:: Working data ::
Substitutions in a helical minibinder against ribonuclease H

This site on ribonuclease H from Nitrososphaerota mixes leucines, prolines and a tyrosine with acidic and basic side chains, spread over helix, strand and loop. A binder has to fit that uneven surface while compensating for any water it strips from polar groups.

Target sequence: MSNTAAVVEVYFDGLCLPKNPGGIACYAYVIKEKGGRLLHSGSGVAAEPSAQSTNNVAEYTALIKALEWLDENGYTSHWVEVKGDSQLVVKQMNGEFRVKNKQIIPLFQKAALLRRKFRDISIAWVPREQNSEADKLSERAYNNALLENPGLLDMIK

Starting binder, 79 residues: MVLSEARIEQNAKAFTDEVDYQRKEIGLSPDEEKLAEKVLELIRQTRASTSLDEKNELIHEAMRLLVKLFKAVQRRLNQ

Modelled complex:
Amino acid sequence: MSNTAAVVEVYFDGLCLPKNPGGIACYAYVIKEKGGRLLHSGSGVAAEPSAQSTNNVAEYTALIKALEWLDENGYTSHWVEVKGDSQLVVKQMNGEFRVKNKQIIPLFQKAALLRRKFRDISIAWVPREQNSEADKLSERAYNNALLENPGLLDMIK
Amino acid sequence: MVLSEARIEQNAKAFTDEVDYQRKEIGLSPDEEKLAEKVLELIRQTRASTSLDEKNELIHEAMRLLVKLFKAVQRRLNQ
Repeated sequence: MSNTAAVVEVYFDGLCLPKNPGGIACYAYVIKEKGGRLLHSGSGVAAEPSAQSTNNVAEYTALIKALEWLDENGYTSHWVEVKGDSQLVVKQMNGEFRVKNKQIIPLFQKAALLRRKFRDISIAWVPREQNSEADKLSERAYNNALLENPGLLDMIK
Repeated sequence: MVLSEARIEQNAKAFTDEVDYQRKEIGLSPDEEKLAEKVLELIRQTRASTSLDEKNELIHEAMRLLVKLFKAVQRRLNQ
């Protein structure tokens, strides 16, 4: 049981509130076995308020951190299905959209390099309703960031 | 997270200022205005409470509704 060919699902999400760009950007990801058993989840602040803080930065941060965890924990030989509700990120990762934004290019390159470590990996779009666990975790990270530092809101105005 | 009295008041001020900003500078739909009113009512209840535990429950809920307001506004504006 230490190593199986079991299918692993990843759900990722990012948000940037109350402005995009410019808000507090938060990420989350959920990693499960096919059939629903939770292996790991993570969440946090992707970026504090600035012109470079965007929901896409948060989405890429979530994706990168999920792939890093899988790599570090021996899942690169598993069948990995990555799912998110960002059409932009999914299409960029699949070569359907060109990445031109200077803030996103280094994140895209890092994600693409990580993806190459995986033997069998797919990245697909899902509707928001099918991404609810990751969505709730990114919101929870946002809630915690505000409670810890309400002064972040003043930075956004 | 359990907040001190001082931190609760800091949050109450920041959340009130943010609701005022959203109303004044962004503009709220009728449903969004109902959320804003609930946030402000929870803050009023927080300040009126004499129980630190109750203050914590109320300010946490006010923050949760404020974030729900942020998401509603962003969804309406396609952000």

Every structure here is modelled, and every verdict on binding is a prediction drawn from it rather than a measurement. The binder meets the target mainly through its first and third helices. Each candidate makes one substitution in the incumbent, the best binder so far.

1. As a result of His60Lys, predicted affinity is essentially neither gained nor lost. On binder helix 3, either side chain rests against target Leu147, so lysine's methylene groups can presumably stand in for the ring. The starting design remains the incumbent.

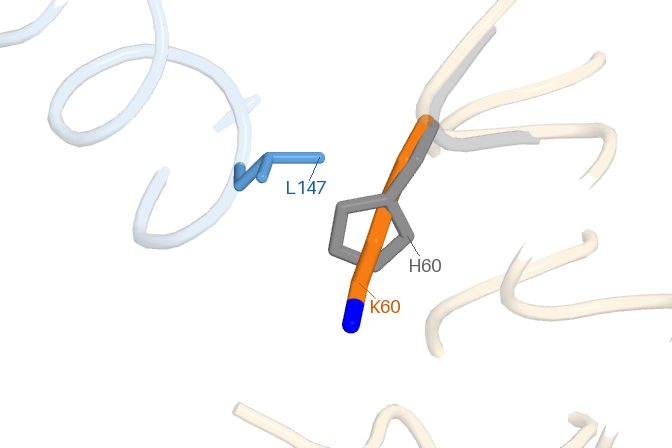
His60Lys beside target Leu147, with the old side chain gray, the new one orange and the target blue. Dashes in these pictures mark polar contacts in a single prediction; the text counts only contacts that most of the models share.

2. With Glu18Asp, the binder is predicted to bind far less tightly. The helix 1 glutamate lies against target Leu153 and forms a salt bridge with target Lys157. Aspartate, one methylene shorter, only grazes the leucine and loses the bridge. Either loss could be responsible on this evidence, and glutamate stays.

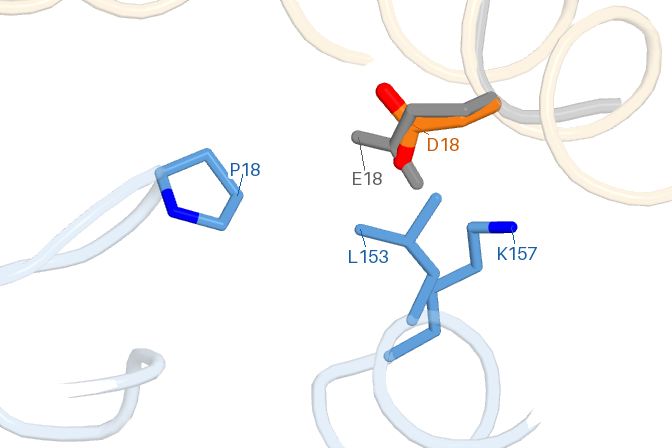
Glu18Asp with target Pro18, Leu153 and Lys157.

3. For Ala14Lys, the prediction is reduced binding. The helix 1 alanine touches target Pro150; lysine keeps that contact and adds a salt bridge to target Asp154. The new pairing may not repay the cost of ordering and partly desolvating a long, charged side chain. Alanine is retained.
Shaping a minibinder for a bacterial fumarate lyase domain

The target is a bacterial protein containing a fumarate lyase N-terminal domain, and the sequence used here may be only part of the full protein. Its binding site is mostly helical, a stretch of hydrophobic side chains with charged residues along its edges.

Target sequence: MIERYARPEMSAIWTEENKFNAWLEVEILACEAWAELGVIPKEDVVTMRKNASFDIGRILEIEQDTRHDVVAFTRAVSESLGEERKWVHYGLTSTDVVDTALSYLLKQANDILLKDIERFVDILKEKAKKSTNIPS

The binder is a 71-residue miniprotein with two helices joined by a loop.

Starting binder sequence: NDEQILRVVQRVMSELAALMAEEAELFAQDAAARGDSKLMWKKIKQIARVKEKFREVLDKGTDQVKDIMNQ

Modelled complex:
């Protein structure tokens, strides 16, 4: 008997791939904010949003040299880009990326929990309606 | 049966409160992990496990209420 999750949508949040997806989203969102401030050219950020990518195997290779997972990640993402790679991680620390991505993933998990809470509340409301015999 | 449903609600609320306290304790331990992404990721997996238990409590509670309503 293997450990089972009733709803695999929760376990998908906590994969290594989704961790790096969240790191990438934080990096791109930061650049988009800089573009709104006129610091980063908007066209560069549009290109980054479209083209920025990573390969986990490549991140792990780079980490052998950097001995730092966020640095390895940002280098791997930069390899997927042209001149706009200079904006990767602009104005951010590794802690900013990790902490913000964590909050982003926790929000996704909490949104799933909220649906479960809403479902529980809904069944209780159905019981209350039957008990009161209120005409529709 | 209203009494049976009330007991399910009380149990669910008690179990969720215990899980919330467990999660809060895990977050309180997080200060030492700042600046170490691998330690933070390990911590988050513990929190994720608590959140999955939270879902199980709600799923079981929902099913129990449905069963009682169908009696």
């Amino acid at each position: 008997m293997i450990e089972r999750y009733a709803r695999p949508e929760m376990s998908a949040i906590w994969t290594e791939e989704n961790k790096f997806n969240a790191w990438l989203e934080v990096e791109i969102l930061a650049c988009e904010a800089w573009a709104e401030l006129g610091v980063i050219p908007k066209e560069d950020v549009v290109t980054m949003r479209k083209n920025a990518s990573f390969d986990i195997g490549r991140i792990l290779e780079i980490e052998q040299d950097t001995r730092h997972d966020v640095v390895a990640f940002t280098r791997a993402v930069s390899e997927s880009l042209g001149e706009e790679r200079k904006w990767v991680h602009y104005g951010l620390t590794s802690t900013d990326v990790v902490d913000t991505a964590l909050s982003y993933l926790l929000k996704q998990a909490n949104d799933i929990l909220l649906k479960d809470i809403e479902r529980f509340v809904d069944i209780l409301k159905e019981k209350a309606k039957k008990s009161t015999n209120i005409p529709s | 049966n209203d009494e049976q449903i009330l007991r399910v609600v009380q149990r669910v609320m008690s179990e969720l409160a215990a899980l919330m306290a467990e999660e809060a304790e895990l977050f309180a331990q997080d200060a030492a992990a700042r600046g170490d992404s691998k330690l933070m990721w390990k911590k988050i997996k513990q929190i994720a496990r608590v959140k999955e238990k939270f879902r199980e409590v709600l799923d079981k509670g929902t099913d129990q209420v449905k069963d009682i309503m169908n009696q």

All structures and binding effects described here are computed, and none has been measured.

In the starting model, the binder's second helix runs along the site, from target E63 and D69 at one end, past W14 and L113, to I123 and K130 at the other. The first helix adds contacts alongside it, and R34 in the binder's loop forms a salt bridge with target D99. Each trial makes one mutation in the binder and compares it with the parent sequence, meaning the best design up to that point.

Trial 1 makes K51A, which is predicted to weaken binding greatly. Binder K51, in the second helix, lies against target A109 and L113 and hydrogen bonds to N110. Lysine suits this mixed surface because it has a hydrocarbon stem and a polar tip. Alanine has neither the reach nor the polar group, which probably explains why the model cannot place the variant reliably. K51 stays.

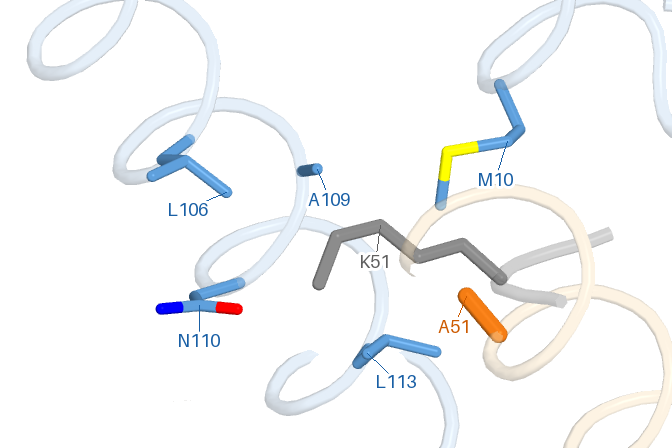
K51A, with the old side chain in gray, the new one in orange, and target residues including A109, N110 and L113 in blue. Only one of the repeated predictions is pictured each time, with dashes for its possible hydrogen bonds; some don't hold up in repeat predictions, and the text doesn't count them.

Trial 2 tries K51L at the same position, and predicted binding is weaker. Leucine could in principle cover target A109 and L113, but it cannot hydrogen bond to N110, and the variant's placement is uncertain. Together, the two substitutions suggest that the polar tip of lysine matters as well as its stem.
:::
Task details
What lines in the data hold the word "site"? Return them.

Solution to this task
This site on ribonuclease H from Nitrososphaerota mixes leucines, prolines and a tyrosine with acidic and basic side chains, spread over helix, strand and loop. A binder has to fit that uneven surface while compensating for any water it strips from polar groups.
The target is a bacterial protein containing a fumarate lyase N-terminal domain, and the sequence used here may be only part of the full protein. Its binding site is mostly helical, a stretch of hydrophobic side chains with charged residues along its edges.
In the starting model, the binder's second helix runs along the site, from target E63 and D69 at one end, past W14 and L113, to I123 and K130 at the other. The first helix adds contacts alongside it, and R34 in the binder's loop forms a salt bridge with target D99. Each trial makes one mutation in the binder and compares it with the parent sequence, meaning the best design up to that point.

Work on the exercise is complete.